### What is being asked
Reproduce the data that follows character for character, but omit its pictures.

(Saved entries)
-- Opening Marker --

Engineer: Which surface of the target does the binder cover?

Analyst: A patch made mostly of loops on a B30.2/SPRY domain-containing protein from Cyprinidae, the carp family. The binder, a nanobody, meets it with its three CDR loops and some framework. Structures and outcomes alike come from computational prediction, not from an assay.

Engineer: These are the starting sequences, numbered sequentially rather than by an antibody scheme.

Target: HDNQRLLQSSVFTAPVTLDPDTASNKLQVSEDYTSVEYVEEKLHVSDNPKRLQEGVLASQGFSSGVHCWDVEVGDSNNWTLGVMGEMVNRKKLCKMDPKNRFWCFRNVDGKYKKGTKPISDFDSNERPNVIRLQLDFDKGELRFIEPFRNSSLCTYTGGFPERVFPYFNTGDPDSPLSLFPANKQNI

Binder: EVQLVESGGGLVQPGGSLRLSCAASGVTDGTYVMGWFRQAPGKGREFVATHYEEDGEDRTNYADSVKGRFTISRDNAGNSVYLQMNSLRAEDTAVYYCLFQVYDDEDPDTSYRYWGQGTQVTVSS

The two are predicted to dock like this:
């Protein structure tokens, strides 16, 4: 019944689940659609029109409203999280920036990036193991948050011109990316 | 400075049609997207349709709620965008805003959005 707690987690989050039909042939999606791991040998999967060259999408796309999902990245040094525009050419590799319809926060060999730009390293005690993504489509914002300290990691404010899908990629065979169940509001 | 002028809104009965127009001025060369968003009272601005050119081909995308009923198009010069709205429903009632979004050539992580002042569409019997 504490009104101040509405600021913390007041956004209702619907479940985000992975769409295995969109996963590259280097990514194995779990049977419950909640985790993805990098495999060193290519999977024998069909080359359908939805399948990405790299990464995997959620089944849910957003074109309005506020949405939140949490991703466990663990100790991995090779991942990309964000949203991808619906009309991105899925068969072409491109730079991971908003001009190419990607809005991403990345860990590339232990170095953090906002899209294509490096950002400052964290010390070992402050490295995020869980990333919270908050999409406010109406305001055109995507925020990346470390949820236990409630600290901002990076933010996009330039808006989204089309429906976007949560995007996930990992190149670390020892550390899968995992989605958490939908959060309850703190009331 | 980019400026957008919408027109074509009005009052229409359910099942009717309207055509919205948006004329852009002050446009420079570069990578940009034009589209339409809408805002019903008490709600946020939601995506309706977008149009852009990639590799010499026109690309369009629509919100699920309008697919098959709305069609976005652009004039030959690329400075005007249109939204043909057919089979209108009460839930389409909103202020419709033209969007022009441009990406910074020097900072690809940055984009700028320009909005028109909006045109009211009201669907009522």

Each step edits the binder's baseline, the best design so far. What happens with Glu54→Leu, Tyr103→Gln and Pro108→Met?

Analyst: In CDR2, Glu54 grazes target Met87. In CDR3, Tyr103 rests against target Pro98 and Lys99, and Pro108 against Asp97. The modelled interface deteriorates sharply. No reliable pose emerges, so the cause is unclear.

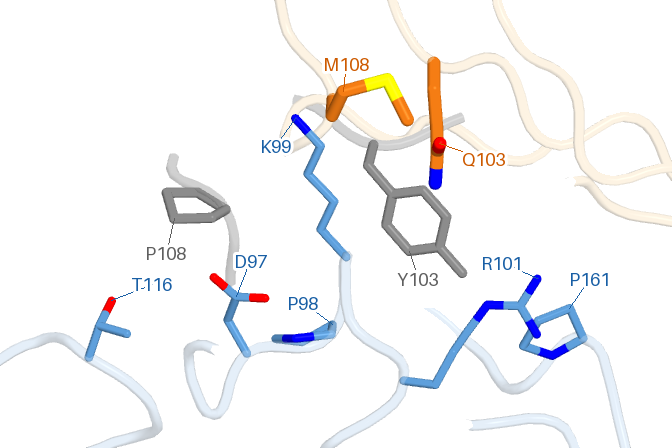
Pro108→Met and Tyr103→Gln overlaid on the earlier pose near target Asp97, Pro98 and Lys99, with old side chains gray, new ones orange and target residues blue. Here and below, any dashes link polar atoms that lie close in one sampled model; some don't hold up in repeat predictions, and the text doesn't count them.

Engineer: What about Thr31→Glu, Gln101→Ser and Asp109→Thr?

-- Closing Marker --

### Response to this task
Engineer: Which surface of the target does the binder cover?

Analyst: A patch made mostly of loops on a B30.2/SPRY domain-containing protein from Cyprinidae, the carp family. The binder, a nanobody, meets it with its three CDR loops and some framework. Structures and outcomes alike come from computational prediction, not from an assay.

Engineer: These are the starting sequences, numbered sequentially rather than by an antibody scheme.

Target: HDNQRLLQSSVFTAPVTLDPDTASNKLQVSEDYTSVEYVEEKLHVSDNPKRLQEGVLASQGFSSGVHCWDVEVGDSNNWTLGVMGEMVNRKKLCKMDPKNRFWCFRNVDGKYKKGTKPISDFDSNERPNVIRLQLDFDKGELRFIEPFRNSSLCTYTGGFPERVFPYFNTGDPDSPLSLFPANKQNI

Binder: EVQLVESGGGLVQPGGSLRLSCAASGVTDGTYVMGWFRQAPGKGREFVATHYEEDGEDRTNYADSVKGRFTISRDNAGNSVYLQMNSLRAEDTAVYYCLFQVYDDEDPDTSYRYWGQGTQVTVSS

The two are predicted to dock like this:
């Protein structure tokens, strides 16, 4: 019944689940659609029109409203999280920036990036193991948050011109990316 | 400075049609997207349709709620965008805003959005 707690987690989050039909042939999606791991040998999967060259999408796309999902990245040094525009050419590799319809926060060999730009390293005690993504489509914002300290990691404010899908990629065979169940509001 | 002028809104009965127009001025060369968003009272601005050119081909995308009923198009010069709205429903009632979004050539992580002042569409019997 504490009104101040509405600021913390007041956004209702619907479940985000992975769409295995969109996963590259280097990514194995779990049977419950909640985790993805990098495999060193290519999977024998069909080359359908939805399948990405790299990464995997959620089944849910957003074109309005506020949405939140949490991703466990663990100790991995090779991942990309964000949203991808619906009309991105899925068969072409491109730079991971908003001009190419990607809005991403990345860990590339232990170095953090906002899209294509490096950002400052964290010390070992402050490295995020869980990333919270908050999409406010109406305001055109995507925020990346470390949820236990409630600290901002990076933010996009330039808006989204089309429906976007949560995007996930990992190149670390020892550390899968995992989605958490939908959060309850703190009331 | 980019400026957008919408027109074509009005009052229409359910099942009717309207055509919205948006004329852009002050446009420079570069990578940009034009589209339409809408805002019903008490709600946020939601995506309706977008149009852009990639590799010499026109690309369009629509919100699920309008697919098959709305069609976005652009004039030959690329400075005007249109939204043909057919089979209108009460839930389409909103202020419709033209969007022009441009990406910074020097900072690809940055984009700028320009909005028109909006045109009211009201669907009522």

Each step edits the binder's baseline, the best design so far. What happens with Glu54→Leu, Tyr103→Gln and Pro108→Met?

Analyst: In CDR2, Glu54 grazes target Met87. In CDR3, Tyr103 rests against target Pro98 and Lys99, and Pro108 against Asp97. The modelled interface deteriorates sharply. No reliable pose emerges, so the cause is unclear.

Pro108→Met and Tyr103→Gln overlaid on the earlier pose near target Asp97, Pro98 and Lys99, with old side chains gray, new ones orange and target residues blue. Here and below, any dashes link polar atoms that lie close in one sampled model; some don't hold up in repeat predictions, and the text doesn't count them.

Engineer: What about Thr31→Glu, Gln101→Ser and Asp109→Thr?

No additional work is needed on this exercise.